BEGIN
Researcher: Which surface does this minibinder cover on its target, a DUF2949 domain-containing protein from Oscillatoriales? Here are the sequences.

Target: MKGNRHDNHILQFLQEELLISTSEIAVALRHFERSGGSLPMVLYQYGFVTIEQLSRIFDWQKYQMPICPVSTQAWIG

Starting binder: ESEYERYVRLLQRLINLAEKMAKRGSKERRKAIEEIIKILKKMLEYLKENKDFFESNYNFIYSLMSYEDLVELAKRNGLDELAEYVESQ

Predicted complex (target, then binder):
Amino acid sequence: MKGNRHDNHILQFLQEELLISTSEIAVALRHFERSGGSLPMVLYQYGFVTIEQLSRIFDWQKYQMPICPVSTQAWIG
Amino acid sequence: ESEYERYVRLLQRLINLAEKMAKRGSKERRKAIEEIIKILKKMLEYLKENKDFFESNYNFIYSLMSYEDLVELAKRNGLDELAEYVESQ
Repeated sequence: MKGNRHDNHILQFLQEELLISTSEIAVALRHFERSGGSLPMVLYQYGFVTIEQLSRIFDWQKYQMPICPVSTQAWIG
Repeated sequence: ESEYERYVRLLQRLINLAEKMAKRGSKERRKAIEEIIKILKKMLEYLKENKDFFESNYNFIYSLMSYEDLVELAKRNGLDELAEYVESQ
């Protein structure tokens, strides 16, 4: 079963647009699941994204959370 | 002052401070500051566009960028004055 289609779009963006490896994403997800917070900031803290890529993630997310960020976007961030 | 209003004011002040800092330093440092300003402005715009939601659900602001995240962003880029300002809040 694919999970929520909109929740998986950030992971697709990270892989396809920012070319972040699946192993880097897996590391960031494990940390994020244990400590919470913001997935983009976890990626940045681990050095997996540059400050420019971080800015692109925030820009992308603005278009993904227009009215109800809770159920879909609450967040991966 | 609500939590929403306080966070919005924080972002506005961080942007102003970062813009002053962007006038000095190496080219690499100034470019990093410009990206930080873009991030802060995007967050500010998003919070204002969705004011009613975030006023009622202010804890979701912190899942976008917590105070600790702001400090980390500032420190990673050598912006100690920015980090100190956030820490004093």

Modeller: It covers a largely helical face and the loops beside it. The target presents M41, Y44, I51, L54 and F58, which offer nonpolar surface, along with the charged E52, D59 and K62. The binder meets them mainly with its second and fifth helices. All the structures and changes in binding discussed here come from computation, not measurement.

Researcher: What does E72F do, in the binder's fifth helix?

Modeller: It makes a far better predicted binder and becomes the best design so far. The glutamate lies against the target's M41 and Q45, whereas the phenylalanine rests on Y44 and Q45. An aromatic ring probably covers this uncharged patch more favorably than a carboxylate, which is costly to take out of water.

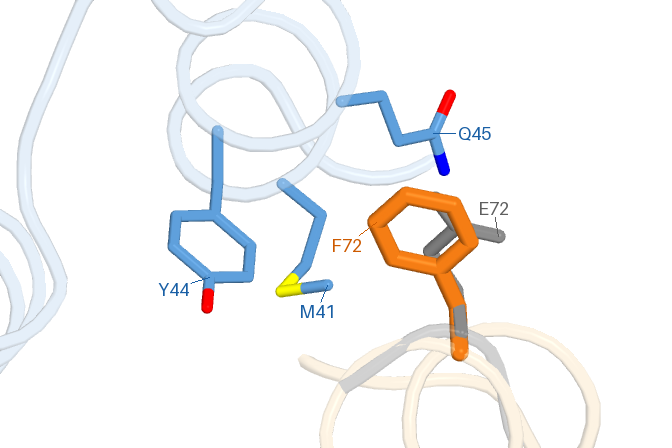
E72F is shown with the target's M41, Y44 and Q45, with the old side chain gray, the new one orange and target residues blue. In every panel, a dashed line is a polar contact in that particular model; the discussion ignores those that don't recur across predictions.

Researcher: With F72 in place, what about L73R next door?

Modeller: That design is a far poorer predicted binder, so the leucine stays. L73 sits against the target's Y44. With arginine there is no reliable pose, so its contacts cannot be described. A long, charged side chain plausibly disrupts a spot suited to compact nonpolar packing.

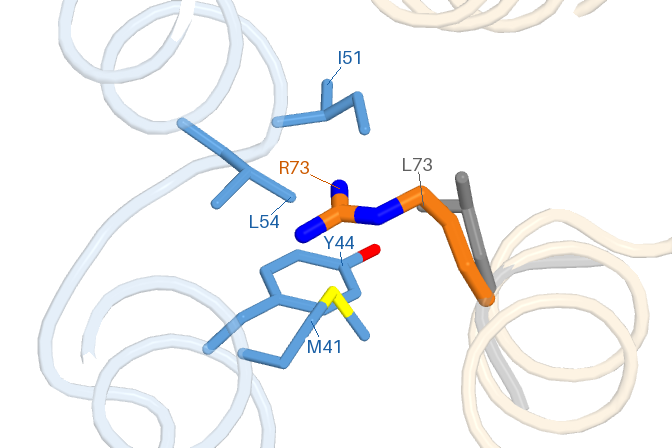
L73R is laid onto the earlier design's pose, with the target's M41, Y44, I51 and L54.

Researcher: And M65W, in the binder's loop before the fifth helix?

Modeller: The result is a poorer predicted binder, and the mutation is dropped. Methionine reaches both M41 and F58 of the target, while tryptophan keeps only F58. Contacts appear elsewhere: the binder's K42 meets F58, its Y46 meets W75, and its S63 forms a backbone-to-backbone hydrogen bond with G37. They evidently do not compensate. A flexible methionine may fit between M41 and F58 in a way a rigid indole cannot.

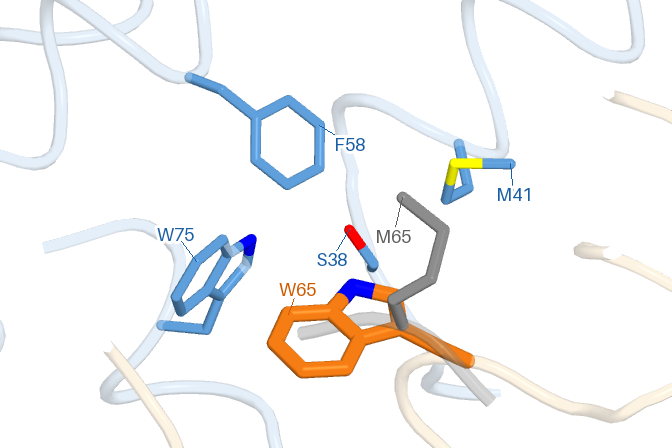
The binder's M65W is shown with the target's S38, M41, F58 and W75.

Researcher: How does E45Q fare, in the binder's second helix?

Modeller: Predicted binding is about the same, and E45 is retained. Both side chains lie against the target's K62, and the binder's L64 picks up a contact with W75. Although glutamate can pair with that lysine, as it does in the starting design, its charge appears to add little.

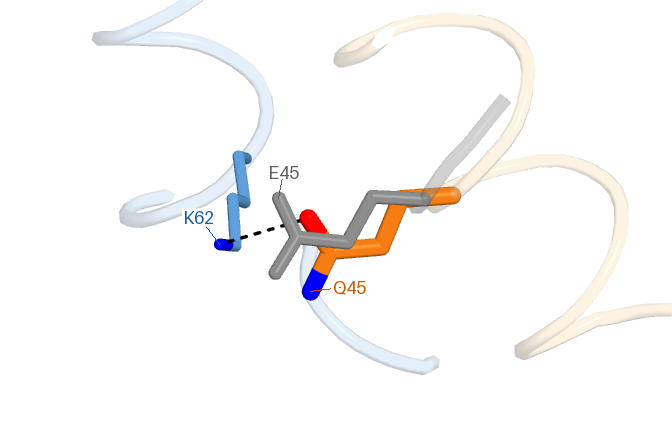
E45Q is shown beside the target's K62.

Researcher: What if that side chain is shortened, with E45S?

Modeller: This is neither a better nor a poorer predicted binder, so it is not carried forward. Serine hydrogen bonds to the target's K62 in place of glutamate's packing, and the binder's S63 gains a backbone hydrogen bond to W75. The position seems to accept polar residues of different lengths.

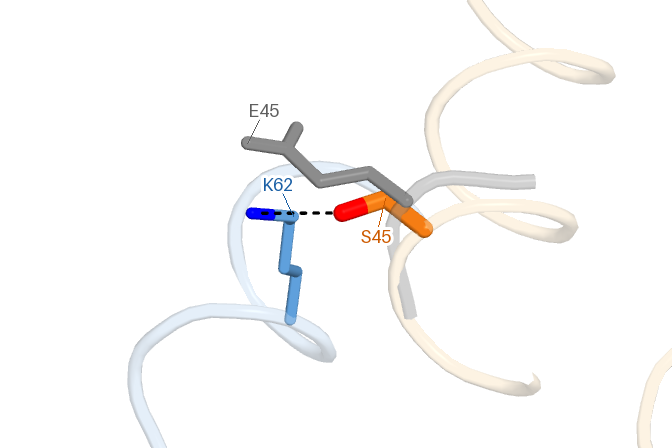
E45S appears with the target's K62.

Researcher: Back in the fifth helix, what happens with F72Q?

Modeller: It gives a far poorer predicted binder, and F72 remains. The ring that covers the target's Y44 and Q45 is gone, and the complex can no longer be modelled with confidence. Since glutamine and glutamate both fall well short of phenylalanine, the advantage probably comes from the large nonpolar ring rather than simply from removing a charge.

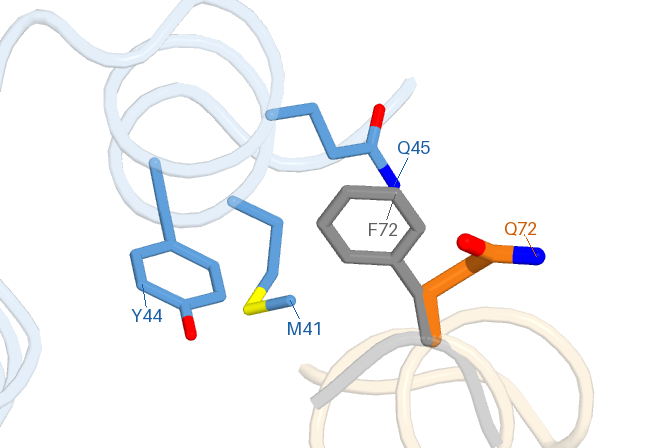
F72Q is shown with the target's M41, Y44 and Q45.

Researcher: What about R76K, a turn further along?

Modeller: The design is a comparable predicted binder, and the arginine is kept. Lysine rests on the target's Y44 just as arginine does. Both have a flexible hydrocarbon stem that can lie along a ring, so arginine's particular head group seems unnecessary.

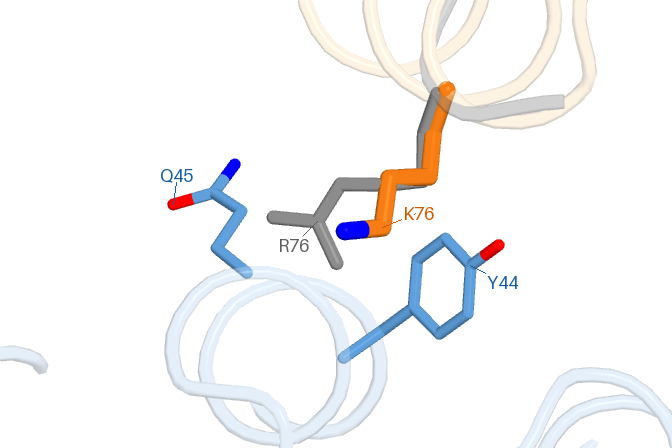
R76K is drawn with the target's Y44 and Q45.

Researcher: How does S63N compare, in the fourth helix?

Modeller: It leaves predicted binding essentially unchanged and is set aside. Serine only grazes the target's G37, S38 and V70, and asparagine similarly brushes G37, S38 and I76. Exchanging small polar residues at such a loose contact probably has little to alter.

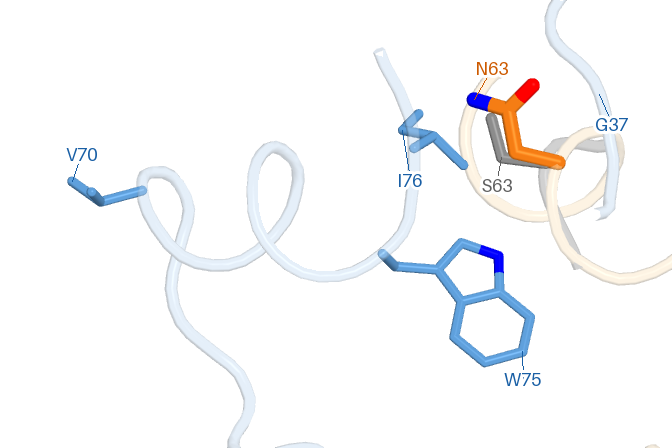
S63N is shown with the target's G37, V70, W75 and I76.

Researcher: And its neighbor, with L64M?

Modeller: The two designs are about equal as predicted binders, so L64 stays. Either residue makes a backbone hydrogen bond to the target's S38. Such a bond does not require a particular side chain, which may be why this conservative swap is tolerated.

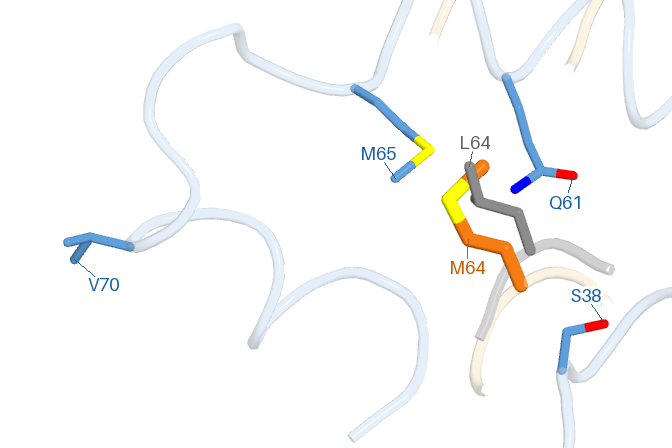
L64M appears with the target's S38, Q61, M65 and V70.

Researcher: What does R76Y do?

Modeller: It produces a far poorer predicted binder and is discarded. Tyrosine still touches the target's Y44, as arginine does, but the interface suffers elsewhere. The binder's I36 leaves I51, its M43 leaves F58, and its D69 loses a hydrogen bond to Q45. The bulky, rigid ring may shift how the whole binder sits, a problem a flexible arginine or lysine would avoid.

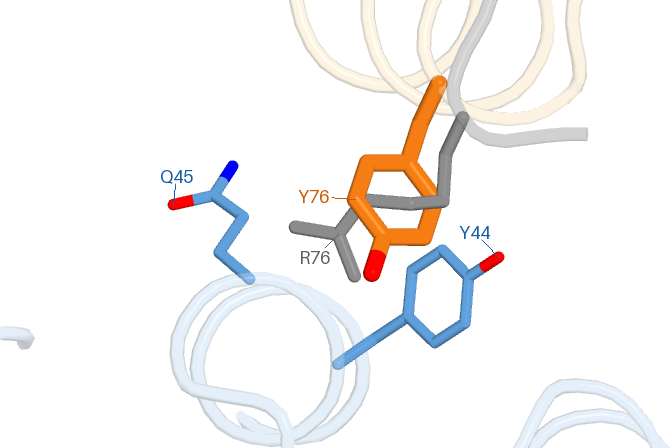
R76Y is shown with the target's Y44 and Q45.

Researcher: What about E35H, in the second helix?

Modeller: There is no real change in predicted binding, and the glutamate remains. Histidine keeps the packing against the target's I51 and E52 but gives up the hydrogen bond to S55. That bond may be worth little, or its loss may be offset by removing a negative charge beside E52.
END
Assignment — What is needed is an exact printout of every record above, with the pictures left out.

Task result —
Researcher: Which surface does this minibinder cover on its target, a DUF2949 domain-containing protein from Oscillatoriales? Here are the sequences.

Target: MKGNRHDNHILQFLQEELLISTSEIAVALRHFERSGGSLPMVLYQYGFVTIEQLSRIFDWQKYQMPICPVSTQAWIG

Starting binder: ESEYERYVRLLQRLINLAEKMAKRGSKERRKAIEEIIKILKKMLEYLKENKDFFESNYNFIYSLMSYEDLVELAKRNGLDELAEYVESQ

Predicted complex (target, then binder):
Amino acid sequence: MKGNRHDNHILQFLQEELLISTSEIAVALRHFERSGGSLPMVLYQYGFVTIEQLSRIFDWQKYQMPICPVSTQAWIG
Amino acid sequence: ESEYERYVRLLQRLINLAEKMAKRGSKERRKAIEEIIKILKKMLEYLKENKDFFESNYNFIYSLMSYEDLVELAKRNGLDELAEYVESQ
Repeated sequence: MKGNRHDNHILQFLQEELLISTSEIAVALRHFERSGGSLPMVLYQYGFVTIEQLSRIFDWQKYQMPICPVSTQAWIG
Repeated sequence: ESEYERYVRLLQRLINLAEKMAKRGSKERRKAIEEIIKILKKMLEYLKENKDFFESNYNFIYSLMSYEDLVELAKRNGLDELAEYVESQ
């Protein structure tokens, strides 16, 4: 079963647009699941994204959370 | 002052401070500051566009960028004055 289609779009963006490896994403997800917070900031803290890529993630997310960020976007961030 | 209003004011002040800092330093440092300003402005715009939601659900602001995240962003880029300002809040 694919999970929520909109929740998986950030992971697709990270892989396809920012070319972040699946192993880097897996590391960031494990940390994020244990400590919470913001997935983009976890990626940045681990050095997996540059400050420019971080800015692109925030820009992308603005278009993904227009009215109800809770159920879909609450967040991966 | 609500939590929403306080966070919005924080972002506005961080942007102003970062813009002053962007006038000095190496080219690499100034470019990093410009990206930080873009991030802060995007967050500010998003919070204002969705004011009613975030006023009622202010804890979701912190899942976008917590105070600790702001400090980390500032420190990673050598912006100690920015980090100190956030820490004093």

Modeller: It covers a largely helical face and the loops beside it. The target presents M41, Y44, I51, L54 and F58, which offer nonpolar surface, along with the charged E52, D59 and K62. The binder meets them mainly with its second and fifth helices. All the structures and changes in binding discussed here come from computation, not measurement.

Researcher: What does E72F do, in the binder's fifth helix?

Modeller: It makes a far better predicted binder and becomes the best design so far. The glutamate lies against the target's M41 and Q45, whereas the phenylalanine rests on Y44 and Q45. An aromatic ring probably covers this uncharged patch more favorably than a carboxylate, which is costly to take out of water.

E72F is shown with the target's M41, Y44 and Q45, with the old side chain gray, the new one orange and target residues blue. In every panel, a dashed line is a polar contact in that particular model; the discussion ignores those that don't recur across predictions.

Researcher: With F72 in place, what about L73R next door?

Modeller: That design is a far poorer predicted binder, so the leucine stays. L73 sits against the target's Y44. With arginine there is no reliable pose, so its contacts cannot be described. A long, charged side chain plausibly disrupts a spot suited to compact nonpolar packing.

L73R is laid onto the earlier design's pose, with the target's M41, Y44, I51 and L54.

Researcher: And M65W, in the binder's loop before the fifth helix?

Modeller: The result is a poorer predicted binder, and the mutation is dropped. Methionine reaches both M41 and F58 of the target, while tryptophan keeps only F58. Contacts appear elsewhere: the binder's K42 meets F58, its Y46 meets W75, and its S63 forms a backbone-to-backbone hydrogen bond with G37. They evidently do not compensate. A flexible methionine may fit between M41 and F58 in a way a rigid indole cannot.

The binder's M65W is shown with the target's S38, M41, F58 and W75.

Researcher: How does E45Q fare, in the binder's second helix?

Modeller: Predicted binding is about the same, and E45 is retained. Both side chains lie against the target's K62, and the binder's L64 picks up a contact with W75. Although glutamate can pair with that lysine, as it does in the starting design, its charge appears to add little.

E45Q is shown beside the target's K62.

Researcher: What if that side chain is shortened, with E45S?

Modeller: This is neither a better nor a poorer predicted binder, so it is not carried forward. Serine hydrogen bonds to the target's K62 in place of glutamate's packing, and the binder's S63 gains a backbone hydrogen bond to W75. The position seems to accept polar residues of different lengths.

E45S appears with the target's K62.

Researcher: Back in the fifth helix, what happens with F72Q?

Modeller: It gives a far poorer predicted binder, and F72 remains. The ring that covers the target's Y44 and Q45 is gone, and the complex can no longer be modelled with confidence. Since glutamine and glutamate both fall well short of phenylalanine, the advantage probably comes from the large nonpolar ring rather than simply from removing a charge.

F72Q is shown with the target's M41, Y44 and Q45.

Researcher: What about R76K, a turn further along?

Modeller: The design is a comparable predicted binder, and the arginine is kept. Lysine rests on the target's Y44 just as arginine does. Both have a flexible hydrocarbon stem that can lie along a ring, so arginine's particular head group seems unnecessary.

R76K is drawn with the target's Y44 and Q45.

Researcher: How does S63N compare, in the fourth helix?

Modeller: It leaves predicted binding essentially unchanged and is set aside. Serine only grazes the target's G37, S38 and V70, and asparagine similarly brushes G37, S38 and I76. Exchanging small polar residues at such a loose contact probably has little to alter.

S63N is shown with the target's G37, V70, W75 and I76.

Researcher: And its neighbor, with L64M?

Modeller: The two designs are about equal as predicted binders, so L64 stays. Either residue makes a backbone hydrogen bond to the target's S38. Such a bond does not require a particular side chain, which may be why this conservative swap is tolerated.

L64M appears with the target's S38, Q61, M65 and V70.

Researcher: What does R76Y do?

Modeller: It produces a far poorer predicted binder and is discarded. Tyrosine still touches the target's Y44, as arginine does, but the interface suffers elsewhere. The binder's I36 leaves I51, its M43 leaves F58, and its D69 loses a hydrogen bond to Q45. The bulky, rigid ring may shift how the whole binder sits, a problem a flexible arginine or lysine would avoid.

R76Y is shown with the target's Y44 and Q45.

Researcher: What about E35H, in the second helix?

Modeller: There is no real change in predicted binding, and the glutamate remains. Histidine keeps the packing against the target's I51 and E52 but gives up the hydrogen bond to S55. That bond may be worth little, or its loss may be offset by removing a negative charge beside E52.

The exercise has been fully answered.